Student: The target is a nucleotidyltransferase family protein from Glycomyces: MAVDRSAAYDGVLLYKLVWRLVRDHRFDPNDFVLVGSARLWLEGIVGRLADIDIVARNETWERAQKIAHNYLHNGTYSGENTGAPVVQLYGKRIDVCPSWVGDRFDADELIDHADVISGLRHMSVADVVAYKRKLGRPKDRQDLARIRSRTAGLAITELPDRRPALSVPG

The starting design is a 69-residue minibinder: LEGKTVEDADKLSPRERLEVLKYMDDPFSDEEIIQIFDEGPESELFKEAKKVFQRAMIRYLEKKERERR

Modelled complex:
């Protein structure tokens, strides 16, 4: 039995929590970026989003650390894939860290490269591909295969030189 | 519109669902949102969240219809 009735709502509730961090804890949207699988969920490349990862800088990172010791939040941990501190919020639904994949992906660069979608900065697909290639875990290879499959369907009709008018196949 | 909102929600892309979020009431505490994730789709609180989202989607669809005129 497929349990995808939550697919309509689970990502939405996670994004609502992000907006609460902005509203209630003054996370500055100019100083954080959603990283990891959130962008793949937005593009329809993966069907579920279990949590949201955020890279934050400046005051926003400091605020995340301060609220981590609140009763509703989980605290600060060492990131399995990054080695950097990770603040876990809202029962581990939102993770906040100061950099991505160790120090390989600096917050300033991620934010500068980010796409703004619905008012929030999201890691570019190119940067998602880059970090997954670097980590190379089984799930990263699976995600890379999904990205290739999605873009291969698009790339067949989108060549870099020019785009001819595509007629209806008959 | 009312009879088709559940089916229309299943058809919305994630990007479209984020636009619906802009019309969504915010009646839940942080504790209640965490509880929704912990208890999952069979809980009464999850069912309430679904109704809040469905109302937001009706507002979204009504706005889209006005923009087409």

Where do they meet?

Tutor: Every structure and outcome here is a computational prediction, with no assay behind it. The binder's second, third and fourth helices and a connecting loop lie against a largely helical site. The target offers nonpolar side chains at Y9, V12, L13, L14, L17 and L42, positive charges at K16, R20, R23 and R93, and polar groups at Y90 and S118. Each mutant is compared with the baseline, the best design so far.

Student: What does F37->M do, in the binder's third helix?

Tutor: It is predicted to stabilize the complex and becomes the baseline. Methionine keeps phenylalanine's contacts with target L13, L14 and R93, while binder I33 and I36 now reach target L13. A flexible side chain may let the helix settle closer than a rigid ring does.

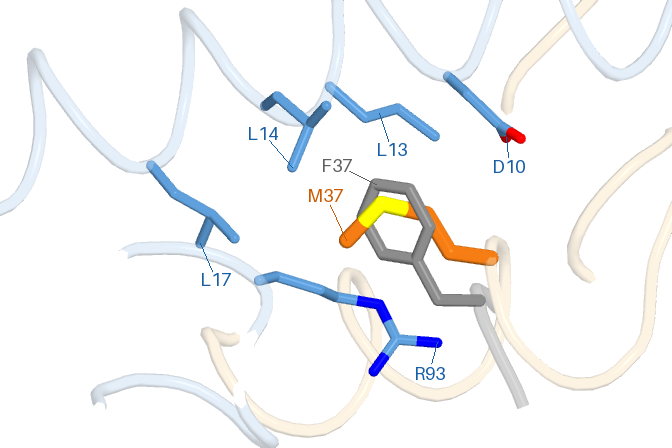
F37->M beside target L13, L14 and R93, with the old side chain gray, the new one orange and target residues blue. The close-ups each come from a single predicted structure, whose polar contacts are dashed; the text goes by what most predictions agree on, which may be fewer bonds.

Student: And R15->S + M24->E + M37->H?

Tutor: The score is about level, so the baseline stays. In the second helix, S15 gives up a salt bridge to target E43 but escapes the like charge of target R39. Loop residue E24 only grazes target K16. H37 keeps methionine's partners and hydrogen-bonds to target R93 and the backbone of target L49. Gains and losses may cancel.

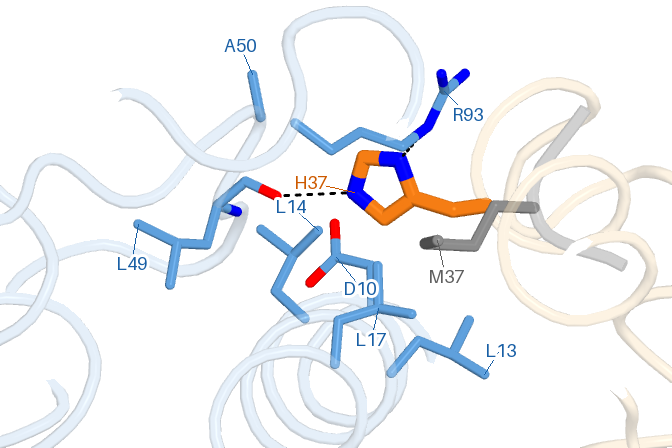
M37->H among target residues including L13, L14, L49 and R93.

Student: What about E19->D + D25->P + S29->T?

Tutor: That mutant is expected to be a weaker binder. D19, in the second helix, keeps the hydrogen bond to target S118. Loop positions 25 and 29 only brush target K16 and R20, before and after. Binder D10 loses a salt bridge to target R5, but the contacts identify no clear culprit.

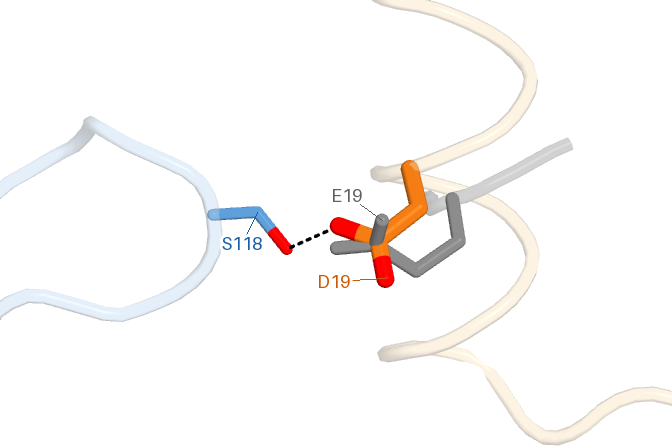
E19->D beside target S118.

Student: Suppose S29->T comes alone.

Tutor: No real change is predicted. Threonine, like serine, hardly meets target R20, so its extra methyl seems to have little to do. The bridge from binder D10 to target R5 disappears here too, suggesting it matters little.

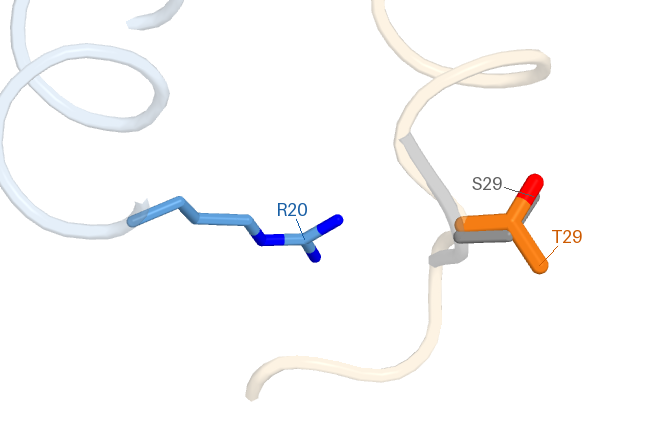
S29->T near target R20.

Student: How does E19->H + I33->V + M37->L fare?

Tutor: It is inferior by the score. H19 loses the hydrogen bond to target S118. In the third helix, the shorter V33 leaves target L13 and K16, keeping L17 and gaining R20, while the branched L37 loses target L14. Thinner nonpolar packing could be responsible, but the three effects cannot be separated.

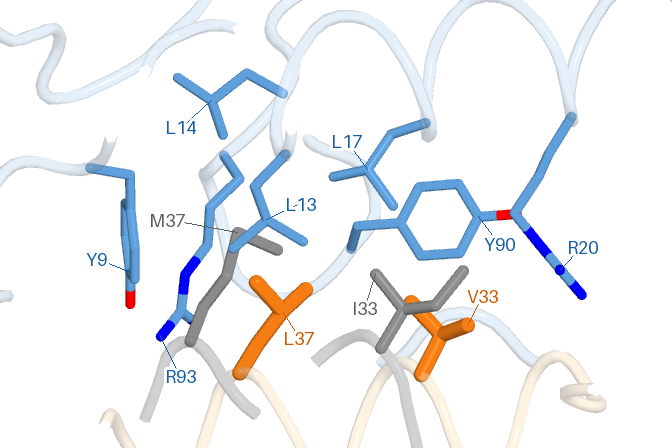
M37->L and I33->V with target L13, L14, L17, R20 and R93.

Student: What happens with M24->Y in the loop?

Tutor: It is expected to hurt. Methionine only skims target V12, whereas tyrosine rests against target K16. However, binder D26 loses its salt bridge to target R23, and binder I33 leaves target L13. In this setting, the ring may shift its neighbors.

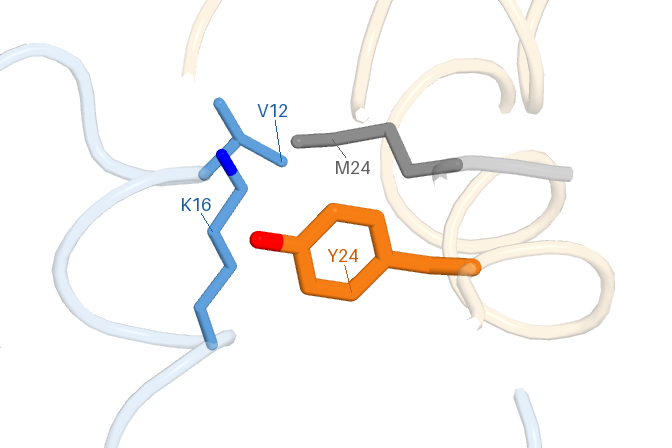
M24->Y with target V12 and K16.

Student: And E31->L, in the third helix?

__What to produce__: Copy exactly the lines of the listing above between the one holding "Student: What does" and the one holding "Student: How does", inclusive; omit all pictures.

__Solution to the problem__:
Student: What does F37->M do, in the binder's third helix?

Tutor: It is predicted to stabilize the complex and becomes the baseline. Methionine keeps phenylalanine's contacts with target L13, L14 and R93, while binder I33 and I36 now reach target L13. A flexible side chain may let the helix settle closer than a rigid ring does.

F37->M beside target L13, L14 and R93, with the old side chain gray, the new one orange and target residues blue. The close-ups each come from a single predicted structure, whose polar contacts are dashed; the text goes by what most predictions agree on, which may be fewer bonds.

Student: And R15->S + M24->E + M37->H?

Tutor: The score is about level, so the baseline stays. In the second helix, S15 gives up a salt bridge to target E43 but escapes the like charge of target R39. Loop residue E24 only grazes target K16. H37 keeps methionine's partners and hydrogen-bonds to target R93 and the backbone of target L49. Gains and losses may cancel.

M37->H among target residues including L13, L14, L49 and R93.

Student: What about E19->D + D25->P + S29->T?

Tutor: That mutant is expected to be a weaker binder. D19, in the second helix, keeps the hydrogen bond to target S118. Loop positions 25 and 29 only brush target K16 and R20, before and after. Binder D10 loses a salt bridge to target R5, but the contacts identify no clear culprit.

E19->D beside target S118.

Student: Suppose S29->T comes alone.

Tutor: No real change is predicted. Threonine, like serine, hardly meets target R20, so its extra methyl seems to have little to do. The bridge from binder D10 to target R5 disappears here too, suggesting it matters little.

S29->T near target R20.

Student: How does E19->H + I33->V + M37->L fare?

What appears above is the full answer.